Instructions to follow -
Filtering the records below, copy only those lines that include the word "onto".

Data for this task -
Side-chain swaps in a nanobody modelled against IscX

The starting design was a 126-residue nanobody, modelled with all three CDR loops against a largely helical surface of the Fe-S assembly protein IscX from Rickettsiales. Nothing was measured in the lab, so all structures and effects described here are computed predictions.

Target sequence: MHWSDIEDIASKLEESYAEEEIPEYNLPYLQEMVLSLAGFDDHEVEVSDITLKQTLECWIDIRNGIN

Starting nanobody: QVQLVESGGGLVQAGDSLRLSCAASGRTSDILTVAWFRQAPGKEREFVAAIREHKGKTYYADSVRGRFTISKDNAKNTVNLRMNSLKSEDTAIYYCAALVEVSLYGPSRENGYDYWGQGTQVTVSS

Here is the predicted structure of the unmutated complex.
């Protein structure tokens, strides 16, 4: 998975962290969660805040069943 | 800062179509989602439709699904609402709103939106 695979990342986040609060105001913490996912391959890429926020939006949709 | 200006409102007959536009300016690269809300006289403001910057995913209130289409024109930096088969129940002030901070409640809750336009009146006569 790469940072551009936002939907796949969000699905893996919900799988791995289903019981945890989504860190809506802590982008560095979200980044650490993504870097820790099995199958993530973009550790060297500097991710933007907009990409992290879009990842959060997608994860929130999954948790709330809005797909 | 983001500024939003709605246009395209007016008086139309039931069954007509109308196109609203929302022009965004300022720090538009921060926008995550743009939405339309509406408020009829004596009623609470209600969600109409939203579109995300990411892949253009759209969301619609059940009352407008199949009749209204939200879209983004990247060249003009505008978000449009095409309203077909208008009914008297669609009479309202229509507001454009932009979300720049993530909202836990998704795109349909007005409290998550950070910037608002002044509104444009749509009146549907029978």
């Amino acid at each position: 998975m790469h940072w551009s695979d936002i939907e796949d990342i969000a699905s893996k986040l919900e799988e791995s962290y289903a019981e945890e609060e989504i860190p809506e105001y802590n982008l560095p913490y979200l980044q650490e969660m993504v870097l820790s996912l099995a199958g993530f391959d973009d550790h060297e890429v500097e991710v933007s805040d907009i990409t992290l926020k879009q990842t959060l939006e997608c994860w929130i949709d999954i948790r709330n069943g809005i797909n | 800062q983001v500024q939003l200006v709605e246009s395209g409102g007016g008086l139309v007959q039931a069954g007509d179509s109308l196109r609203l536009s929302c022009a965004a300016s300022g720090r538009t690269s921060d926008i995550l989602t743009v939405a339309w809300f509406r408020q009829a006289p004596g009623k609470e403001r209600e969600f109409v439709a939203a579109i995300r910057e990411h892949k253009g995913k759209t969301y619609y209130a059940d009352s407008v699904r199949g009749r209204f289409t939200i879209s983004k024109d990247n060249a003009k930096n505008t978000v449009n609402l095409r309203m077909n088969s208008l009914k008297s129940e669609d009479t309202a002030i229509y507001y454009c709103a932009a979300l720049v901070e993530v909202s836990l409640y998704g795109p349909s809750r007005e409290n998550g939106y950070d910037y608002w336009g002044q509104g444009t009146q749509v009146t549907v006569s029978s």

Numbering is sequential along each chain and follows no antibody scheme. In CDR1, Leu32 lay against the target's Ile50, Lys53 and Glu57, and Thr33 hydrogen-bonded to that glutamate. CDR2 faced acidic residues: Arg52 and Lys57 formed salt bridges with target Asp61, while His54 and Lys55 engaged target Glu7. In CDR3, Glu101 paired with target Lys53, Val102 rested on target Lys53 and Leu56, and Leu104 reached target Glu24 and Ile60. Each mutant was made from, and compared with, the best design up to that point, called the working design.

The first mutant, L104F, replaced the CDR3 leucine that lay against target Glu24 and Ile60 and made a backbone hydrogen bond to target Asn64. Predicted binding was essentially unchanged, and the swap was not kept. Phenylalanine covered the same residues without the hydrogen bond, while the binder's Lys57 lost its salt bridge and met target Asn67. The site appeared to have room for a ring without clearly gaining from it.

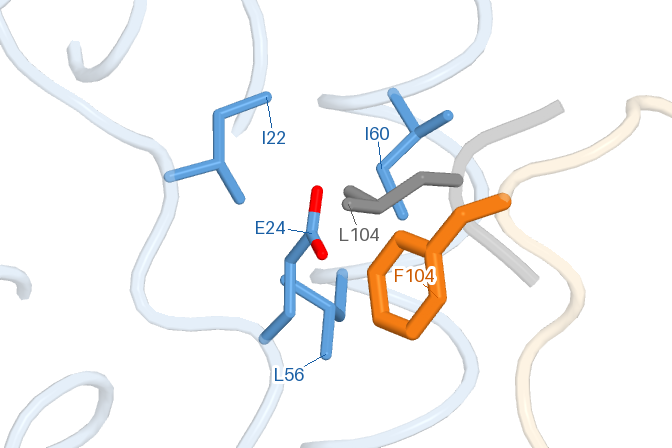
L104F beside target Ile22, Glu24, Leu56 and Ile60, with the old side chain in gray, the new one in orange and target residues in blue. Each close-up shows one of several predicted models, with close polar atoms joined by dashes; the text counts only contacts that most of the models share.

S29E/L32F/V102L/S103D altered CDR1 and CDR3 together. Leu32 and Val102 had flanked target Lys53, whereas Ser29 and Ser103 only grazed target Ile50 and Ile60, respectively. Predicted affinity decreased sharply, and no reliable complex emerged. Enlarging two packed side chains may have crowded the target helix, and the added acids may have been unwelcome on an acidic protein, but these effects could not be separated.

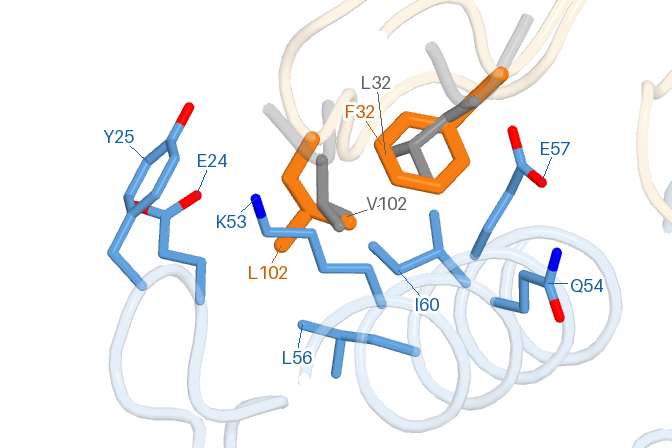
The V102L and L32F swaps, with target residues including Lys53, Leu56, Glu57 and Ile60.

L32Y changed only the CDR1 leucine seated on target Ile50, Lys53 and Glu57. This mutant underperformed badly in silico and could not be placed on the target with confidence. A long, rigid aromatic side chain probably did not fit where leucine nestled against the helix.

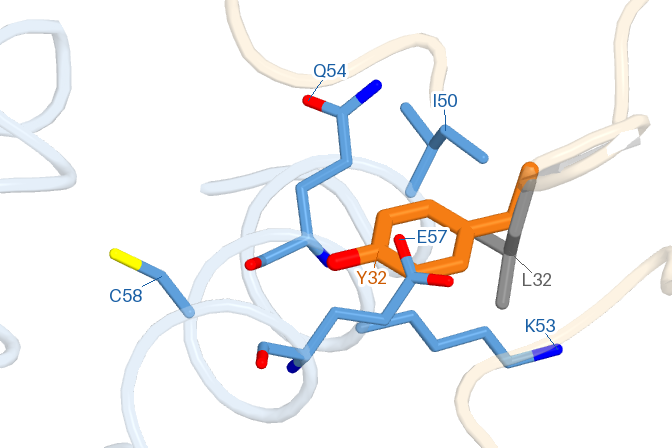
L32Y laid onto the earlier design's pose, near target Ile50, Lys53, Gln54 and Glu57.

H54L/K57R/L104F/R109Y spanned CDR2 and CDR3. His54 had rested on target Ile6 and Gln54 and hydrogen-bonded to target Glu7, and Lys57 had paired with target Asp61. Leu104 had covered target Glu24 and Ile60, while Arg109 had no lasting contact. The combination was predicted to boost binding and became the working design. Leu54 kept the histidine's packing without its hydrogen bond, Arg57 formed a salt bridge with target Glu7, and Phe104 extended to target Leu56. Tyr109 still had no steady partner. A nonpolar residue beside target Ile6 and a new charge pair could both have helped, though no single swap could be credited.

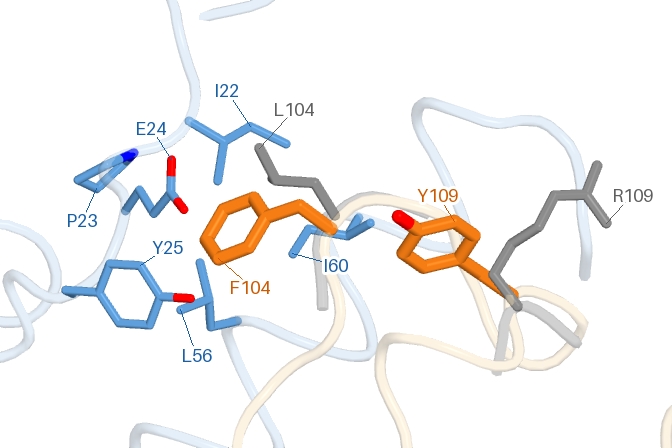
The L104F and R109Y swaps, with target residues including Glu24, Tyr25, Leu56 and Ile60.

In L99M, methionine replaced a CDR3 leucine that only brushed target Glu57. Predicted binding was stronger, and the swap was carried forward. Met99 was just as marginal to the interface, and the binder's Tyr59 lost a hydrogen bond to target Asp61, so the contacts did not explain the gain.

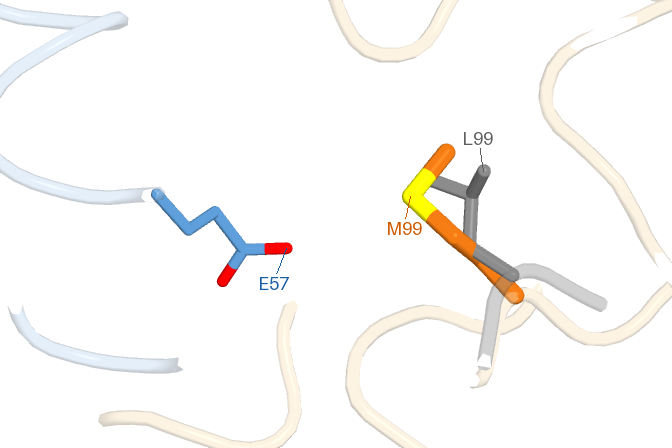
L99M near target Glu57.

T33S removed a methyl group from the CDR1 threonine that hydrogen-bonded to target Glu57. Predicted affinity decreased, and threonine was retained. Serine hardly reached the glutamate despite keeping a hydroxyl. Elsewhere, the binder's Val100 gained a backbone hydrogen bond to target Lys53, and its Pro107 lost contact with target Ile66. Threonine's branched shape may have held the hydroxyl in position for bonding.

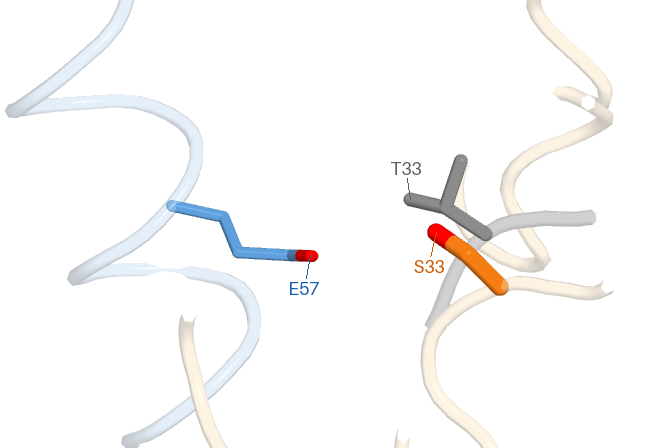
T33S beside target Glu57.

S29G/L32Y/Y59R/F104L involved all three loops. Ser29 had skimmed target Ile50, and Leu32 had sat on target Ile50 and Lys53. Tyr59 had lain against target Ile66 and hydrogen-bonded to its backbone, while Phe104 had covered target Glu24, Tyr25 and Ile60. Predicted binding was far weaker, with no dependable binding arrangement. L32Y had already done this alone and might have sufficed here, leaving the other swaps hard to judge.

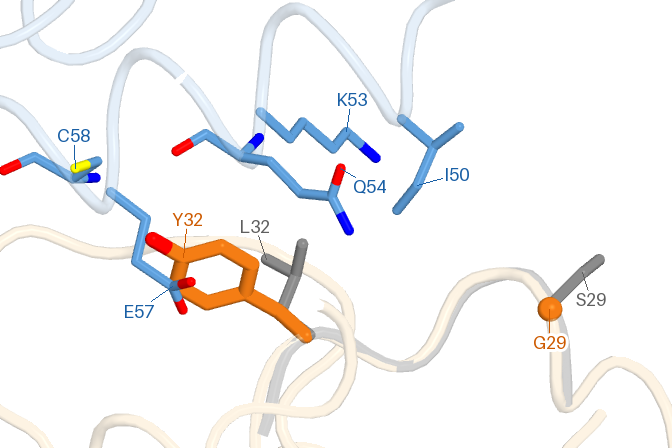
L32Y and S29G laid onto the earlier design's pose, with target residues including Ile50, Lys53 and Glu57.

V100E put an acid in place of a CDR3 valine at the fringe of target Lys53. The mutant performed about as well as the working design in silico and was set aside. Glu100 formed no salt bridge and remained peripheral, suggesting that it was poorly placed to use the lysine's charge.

Answer section -
L32Y laid onto the earlier design's pose, near target Ile50, Lys53, Gln54 and Glu57.
L32Y and S29G laid onto the earlier design's pose, with target residues including Ile50, Lys53 and Glu57.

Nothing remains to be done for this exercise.